*Aim of the task*.
The response must contain every line from the records below that has "remains".

*Listed records*.
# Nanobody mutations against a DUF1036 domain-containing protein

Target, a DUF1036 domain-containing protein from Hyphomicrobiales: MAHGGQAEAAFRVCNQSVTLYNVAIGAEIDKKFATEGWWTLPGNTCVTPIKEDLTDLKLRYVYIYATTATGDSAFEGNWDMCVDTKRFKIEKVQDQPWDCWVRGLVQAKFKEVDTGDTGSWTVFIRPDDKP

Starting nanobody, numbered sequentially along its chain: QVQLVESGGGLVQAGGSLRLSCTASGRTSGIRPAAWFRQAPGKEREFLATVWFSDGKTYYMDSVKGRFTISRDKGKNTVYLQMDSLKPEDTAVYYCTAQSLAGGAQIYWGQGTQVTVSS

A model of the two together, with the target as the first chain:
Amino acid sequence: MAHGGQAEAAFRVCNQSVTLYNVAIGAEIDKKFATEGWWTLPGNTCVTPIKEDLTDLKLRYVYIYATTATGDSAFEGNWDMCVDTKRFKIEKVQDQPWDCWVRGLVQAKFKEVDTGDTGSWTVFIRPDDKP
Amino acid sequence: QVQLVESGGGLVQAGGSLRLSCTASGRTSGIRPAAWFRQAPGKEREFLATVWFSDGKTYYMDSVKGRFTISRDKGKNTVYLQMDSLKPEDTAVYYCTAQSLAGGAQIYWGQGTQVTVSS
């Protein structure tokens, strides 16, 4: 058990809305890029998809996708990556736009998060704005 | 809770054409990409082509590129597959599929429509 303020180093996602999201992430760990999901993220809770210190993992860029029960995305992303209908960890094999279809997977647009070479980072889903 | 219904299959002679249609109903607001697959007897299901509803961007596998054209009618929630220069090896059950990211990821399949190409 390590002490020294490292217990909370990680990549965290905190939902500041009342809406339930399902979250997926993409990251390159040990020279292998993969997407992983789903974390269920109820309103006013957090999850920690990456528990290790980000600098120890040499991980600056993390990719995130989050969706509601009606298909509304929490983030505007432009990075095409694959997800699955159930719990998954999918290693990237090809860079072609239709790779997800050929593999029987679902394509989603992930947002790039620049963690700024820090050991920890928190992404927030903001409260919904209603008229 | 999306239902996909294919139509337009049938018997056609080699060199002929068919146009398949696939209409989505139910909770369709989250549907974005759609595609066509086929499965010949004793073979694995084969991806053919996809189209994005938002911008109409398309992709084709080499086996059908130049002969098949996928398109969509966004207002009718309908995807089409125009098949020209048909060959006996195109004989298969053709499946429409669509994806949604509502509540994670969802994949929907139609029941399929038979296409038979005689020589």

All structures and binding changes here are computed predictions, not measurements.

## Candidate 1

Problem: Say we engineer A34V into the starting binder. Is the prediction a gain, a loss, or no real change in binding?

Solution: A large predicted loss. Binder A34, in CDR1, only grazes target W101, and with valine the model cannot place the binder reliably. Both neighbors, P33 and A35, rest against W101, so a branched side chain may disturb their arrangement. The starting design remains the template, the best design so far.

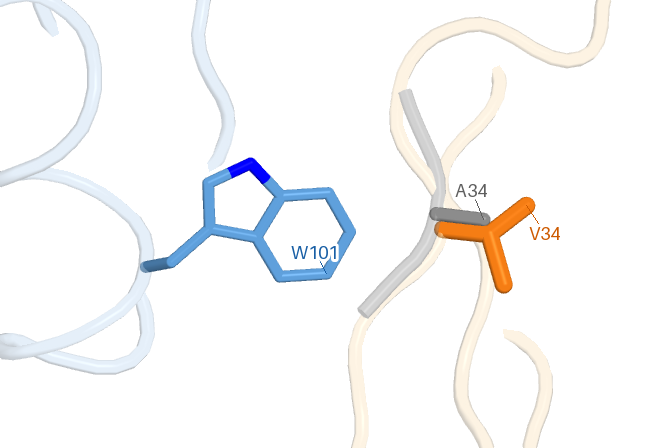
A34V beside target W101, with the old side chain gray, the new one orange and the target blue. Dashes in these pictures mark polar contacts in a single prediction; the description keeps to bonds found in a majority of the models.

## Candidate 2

---

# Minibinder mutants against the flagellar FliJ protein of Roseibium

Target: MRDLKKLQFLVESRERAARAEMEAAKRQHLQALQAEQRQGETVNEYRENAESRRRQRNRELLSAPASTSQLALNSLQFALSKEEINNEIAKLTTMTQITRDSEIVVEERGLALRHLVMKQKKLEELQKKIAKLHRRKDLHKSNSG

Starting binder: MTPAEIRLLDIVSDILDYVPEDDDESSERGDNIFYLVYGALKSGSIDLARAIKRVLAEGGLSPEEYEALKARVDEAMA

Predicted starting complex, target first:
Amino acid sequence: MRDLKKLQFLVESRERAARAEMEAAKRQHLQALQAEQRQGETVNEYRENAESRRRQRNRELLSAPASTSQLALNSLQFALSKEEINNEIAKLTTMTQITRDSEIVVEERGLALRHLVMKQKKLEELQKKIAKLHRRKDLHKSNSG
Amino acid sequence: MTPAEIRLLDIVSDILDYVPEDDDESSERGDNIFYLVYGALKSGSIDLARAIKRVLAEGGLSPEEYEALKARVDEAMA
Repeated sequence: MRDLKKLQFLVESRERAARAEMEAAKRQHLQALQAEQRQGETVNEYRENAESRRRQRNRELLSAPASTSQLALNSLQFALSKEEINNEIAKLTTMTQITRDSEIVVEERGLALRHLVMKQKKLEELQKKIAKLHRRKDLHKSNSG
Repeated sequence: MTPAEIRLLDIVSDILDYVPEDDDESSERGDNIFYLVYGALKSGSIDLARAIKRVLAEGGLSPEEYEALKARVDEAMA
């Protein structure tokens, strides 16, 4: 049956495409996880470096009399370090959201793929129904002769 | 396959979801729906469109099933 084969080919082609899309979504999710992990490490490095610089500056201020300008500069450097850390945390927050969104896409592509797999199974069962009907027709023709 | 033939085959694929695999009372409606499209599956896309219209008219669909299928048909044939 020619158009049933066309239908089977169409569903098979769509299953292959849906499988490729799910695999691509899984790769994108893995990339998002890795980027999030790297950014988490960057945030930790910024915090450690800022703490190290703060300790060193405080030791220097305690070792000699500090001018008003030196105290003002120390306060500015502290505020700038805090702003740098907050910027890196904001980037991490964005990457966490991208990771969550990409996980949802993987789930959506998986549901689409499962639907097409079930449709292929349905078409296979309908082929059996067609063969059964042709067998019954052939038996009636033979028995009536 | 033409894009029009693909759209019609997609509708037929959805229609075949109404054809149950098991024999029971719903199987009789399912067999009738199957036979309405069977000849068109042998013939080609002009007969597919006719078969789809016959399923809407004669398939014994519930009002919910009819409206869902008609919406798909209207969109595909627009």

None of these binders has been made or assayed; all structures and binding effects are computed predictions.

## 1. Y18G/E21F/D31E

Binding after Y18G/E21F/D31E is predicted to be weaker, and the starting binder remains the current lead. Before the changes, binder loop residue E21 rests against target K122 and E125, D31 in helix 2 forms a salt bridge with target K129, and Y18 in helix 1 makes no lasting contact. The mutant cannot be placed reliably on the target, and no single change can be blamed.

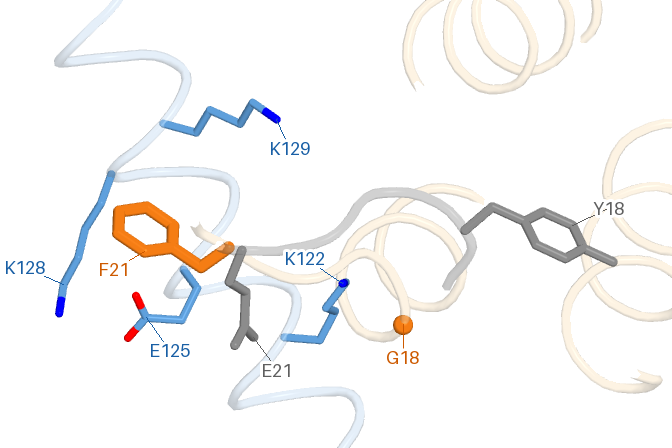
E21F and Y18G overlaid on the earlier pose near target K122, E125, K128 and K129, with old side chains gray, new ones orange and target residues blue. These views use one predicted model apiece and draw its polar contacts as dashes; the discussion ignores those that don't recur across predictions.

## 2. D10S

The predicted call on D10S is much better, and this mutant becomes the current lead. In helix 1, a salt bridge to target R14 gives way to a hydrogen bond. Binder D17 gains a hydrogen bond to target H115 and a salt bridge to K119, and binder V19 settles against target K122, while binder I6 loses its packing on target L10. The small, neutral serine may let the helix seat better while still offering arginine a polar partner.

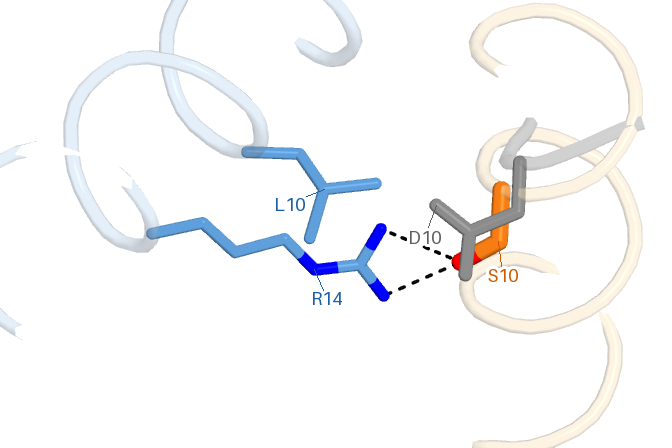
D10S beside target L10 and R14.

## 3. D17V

*Answer space*.
Solution: A large predicted loss. Binder A34, in CDR1, only grazes target W101, and with valine the model cannot place the binder reliably. Both neighbors, P33 and A35, rest against W101, so a branched side chain may disturb their arrangement. The starting design remains the template, the best design so far.
Binding after Y18G/E21F/D31E is predicted to be weaker, and the starting binder remains the current lead. Before the changes, binder loop residue E21 rests against target K122 and E125, D31 in helix 2 forms a salt bridge with target K129, and Y18 in helix 1 makes no lasting contact. The mutant cannot be placed reliably on the target, and no single change can be blamed.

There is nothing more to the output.